Although these companies claim that these personal assistants are
genderless,
most seem to have a female persona by default in many regions. And a good
number do it for monetary reasons since scientific studies have established
that people generally prefer the voice of a female to that of a male due to its
warmth.
As such, there is a
need for all active stakeholders to adopt a multilayered approach to solving
issues of gender bias in machine translation.

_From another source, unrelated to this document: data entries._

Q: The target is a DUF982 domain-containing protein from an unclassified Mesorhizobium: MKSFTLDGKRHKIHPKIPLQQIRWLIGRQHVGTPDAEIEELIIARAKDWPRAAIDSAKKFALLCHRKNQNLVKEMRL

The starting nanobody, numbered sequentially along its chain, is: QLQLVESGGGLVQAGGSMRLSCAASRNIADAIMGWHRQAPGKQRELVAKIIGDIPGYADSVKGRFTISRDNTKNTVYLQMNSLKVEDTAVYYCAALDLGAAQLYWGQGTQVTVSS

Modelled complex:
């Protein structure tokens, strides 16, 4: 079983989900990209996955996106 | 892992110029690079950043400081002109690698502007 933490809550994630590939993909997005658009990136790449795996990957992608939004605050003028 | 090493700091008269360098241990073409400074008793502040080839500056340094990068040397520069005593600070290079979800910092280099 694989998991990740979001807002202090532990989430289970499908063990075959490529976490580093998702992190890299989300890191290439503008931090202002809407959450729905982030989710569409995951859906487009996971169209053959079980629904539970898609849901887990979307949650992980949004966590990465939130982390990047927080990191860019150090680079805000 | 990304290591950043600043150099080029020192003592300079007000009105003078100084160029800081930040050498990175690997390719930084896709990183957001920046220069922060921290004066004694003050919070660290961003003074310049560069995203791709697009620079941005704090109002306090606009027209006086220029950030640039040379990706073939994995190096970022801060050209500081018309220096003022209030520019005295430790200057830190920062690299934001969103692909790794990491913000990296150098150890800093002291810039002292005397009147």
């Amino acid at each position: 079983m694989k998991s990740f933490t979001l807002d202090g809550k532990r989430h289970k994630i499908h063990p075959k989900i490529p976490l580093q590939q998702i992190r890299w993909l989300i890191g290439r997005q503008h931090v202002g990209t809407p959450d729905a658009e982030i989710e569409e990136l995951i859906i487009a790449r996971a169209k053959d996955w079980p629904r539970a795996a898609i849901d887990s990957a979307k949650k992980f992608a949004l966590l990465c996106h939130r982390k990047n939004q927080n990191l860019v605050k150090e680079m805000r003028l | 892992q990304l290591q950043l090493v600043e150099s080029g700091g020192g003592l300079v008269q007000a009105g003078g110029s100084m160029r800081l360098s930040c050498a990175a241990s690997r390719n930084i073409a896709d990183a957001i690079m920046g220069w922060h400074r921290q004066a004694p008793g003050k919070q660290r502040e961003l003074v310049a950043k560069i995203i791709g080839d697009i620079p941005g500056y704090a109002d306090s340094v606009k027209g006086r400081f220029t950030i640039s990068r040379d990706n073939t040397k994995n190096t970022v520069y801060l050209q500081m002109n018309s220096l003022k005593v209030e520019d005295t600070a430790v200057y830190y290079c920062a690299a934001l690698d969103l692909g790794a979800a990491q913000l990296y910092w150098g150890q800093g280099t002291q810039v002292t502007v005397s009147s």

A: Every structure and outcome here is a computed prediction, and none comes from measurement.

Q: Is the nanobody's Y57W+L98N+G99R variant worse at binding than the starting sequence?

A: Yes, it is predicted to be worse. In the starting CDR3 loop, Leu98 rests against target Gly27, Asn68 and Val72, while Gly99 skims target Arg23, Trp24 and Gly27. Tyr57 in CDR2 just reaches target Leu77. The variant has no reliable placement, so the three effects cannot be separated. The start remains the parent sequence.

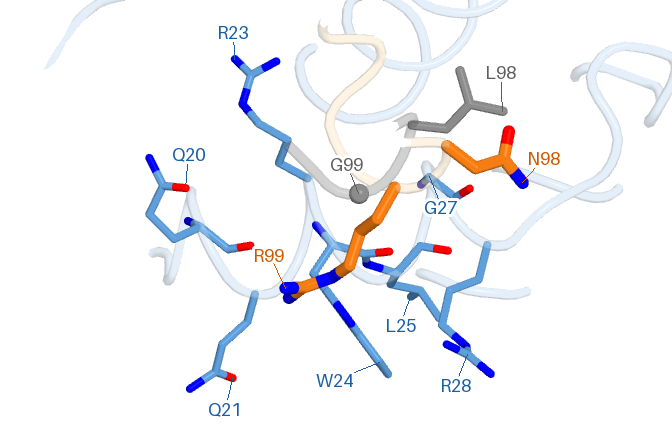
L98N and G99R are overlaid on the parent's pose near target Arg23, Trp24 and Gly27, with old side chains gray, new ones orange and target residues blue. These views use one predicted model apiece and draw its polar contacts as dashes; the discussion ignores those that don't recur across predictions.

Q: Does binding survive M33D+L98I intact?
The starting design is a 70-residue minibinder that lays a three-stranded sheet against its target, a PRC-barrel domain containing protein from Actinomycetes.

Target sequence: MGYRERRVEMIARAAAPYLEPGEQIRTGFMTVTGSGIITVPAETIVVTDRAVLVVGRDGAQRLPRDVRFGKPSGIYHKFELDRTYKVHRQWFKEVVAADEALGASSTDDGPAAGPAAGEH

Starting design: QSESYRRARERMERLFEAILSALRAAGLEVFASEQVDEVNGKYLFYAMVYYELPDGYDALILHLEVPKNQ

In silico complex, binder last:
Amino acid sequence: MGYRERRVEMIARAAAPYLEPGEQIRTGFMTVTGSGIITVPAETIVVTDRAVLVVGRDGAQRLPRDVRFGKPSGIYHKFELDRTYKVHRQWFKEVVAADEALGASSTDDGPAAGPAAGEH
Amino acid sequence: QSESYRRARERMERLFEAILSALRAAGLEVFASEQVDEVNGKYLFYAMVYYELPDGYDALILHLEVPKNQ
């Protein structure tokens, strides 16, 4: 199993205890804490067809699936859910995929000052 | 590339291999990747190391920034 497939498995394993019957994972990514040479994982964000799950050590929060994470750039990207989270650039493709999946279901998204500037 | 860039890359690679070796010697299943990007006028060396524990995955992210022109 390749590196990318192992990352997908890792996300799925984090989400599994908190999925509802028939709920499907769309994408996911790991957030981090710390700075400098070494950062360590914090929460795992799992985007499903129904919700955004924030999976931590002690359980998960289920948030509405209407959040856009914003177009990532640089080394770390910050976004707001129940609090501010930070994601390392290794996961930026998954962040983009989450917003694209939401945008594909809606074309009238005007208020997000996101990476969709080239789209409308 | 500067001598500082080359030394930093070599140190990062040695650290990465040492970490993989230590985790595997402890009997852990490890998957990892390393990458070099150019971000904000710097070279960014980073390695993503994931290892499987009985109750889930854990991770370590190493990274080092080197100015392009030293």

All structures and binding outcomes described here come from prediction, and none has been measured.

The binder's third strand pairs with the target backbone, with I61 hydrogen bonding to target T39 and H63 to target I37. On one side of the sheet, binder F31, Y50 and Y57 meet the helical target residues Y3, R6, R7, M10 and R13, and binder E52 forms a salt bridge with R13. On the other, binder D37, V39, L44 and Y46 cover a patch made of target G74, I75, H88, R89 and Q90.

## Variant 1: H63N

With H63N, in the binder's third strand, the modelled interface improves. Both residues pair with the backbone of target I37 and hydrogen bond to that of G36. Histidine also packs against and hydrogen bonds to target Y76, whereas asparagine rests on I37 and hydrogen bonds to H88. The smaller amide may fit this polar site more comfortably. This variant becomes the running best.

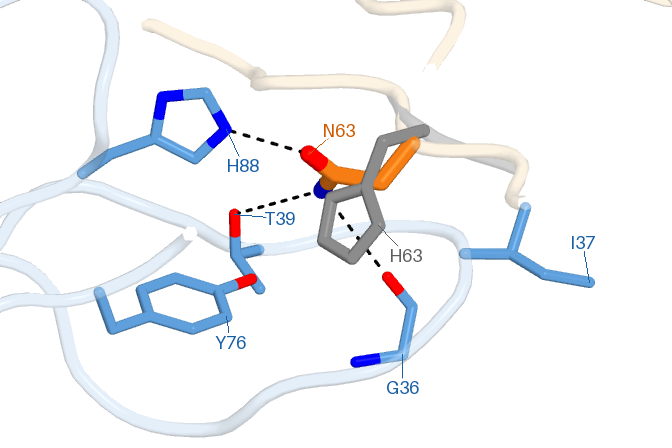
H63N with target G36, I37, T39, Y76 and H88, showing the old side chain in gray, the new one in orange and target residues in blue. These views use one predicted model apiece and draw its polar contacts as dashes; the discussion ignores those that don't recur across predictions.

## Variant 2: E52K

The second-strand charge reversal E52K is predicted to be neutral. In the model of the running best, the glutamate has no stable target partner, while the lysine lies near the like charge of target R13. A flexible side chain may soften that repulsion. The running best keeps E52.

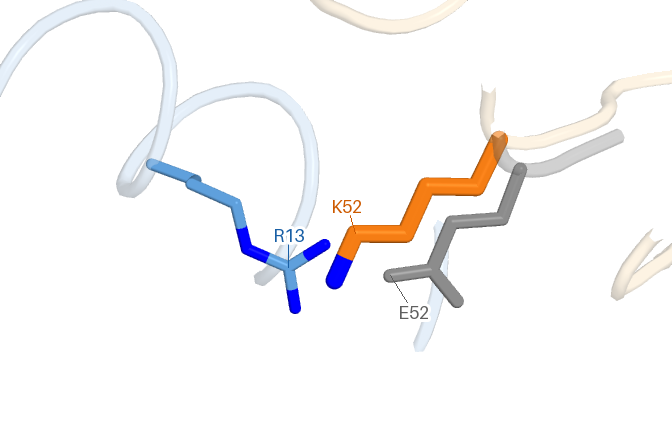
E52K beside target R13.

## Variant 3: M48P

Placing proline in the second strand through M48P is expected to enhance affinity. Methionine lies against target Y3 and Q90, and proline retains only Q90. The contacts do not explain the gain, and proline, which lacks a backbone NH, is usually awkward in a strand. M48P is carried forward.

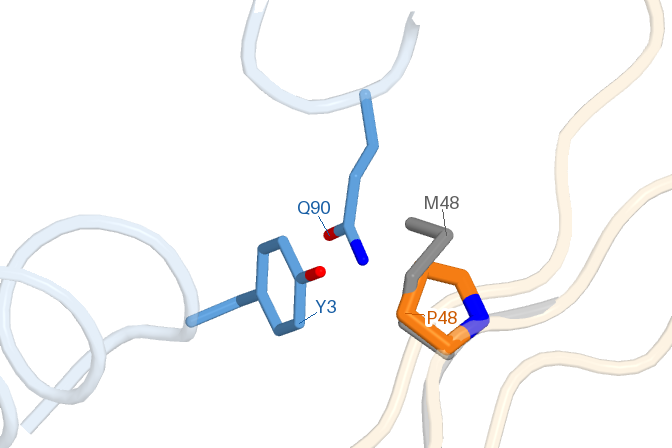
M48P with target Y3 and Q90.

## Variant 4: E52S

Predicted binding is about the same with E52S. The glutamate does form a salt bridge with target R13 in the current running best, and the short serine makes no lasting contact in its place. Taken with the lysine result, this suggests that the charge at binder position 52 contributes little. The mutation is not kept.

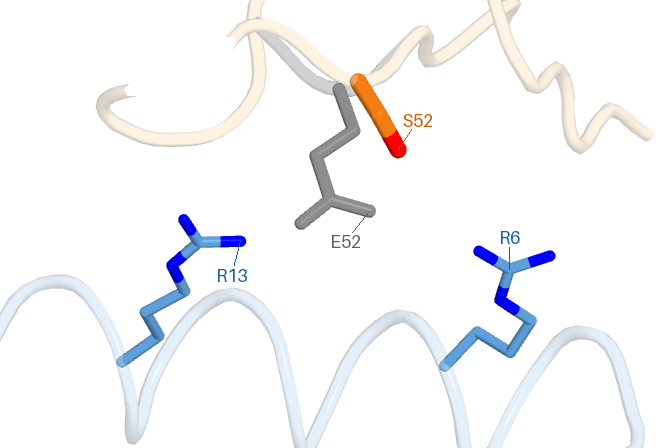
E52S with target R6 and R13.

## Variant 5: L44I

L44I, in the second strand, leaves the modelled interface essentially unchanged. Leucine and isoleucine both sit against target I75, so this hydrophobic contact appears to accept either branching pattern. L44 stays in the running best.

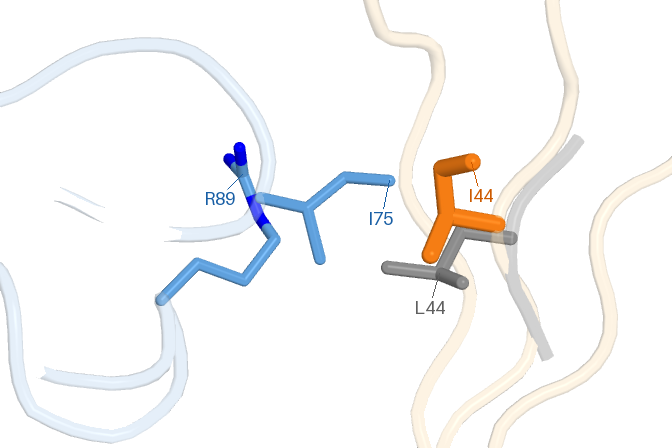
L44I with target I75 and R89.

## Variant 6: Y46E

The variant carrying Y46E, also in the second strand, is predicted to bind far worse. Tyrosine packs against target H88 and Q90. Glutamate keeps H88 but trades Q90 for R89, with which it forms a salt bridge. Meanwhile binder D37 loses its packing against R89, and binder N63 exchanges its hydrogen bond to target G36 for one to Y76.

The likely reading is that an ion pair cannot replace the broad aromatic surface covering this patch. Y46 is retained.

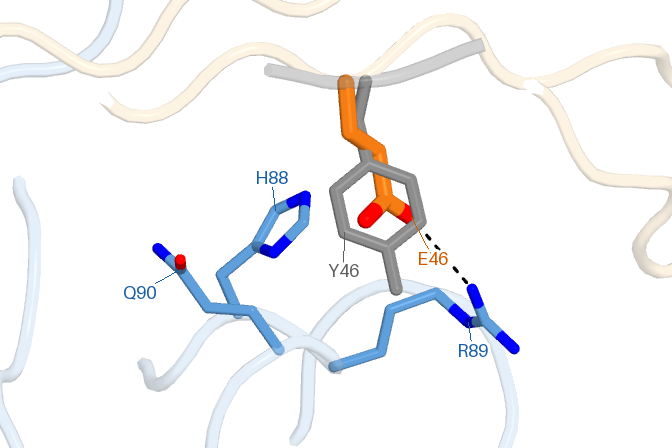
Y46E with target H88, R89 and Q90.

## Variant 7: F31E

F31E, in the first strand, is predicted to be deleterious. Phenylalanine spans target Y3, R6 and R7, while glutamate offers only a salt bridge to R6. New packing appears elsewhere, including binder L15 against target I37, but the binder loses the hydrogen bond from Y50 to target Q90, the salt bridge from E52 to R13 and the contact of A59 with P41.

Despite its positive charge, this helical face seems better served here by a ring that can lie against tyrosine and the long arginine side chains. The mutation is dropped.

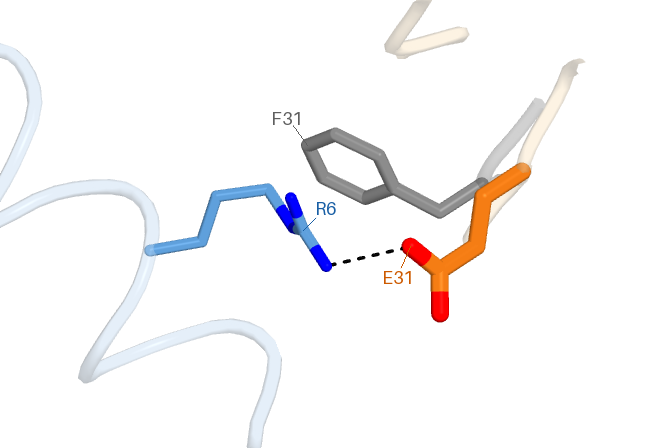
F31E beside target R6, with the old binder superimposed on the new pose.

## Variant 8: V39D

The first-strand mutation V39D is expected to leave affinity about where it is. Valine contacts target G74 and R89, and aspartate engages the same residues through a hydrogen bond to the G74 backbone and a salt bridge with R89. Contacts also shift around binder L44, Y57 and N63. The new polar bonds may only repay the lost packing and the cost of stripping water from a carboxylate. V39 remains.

Inherent societal bias could be the source of the
problem
Making our way back
to the issue of machine translation, we all must first identify the source of
this bias. What are the root causes?
Some may argue that
it is due to inherent human bias, which AI internalizes during the
machine learning process. For example, the case of MT where bias is skewed against the
female gender since the AI segment has high male domination.
Rather, Jonathan
Davis, in his post, captures the problem succinctly. He says, “In
many cases, this does not occur as the result of active bias by machine
learning practitioners either when selecting their datasets or training their
models. Rather, inherent societal biases, such as gender or ethnicity bias,
manifest themselves in datasets which are essentially historical records of the
given society. In turn, these datasets pass on their bias to the machine
learning models that learn from them.”
But, it is common
knowledge that getting rid of existing social bias is a lot easier said than
done and it takes a long time.
Post-editing in MT plays a vital role in eradicating
bias
From the surface, it
is often easy to proffer a solution. Which, in this instance, some may say is
eliminating these biases from the datasets.
But that does not
solve the problem. These data are oftentimes a realistic representation of
events. Once excluded, could result in an incomplete dataset which can cause
large margins of error in a trained model.
One way forward is
for language service providers, who, in a bid to take advantage of what MT
offers while staying away from the scandals associated with gender bias, must
adopt post-editing procedures into their process
in order to reduce the impact of gender bias in their output to the barest
minimum.
This is not the only
solution. Stakeholders can reduce gender bias in MT by extensively training
gender-sensitive datasets and employing the most efficient machine learning
techniques to improve the accuracy of gender translation.
Perhaps, the most
effective means of eliminating gender bias from machine translation is through
the adoption of diversity in the entire ecosystem. From LSP teams to AI-based
training samples and training personnel.
This solution is a
more sustainable but long-termed approach that goes even as far as promoting
other gender participation in AI technology to balance the already
male-dominated space.
It should be worth
noting that all participants must consider data concerning all prominent and
emerging gender groups to forestall the re-emergence of this social issue.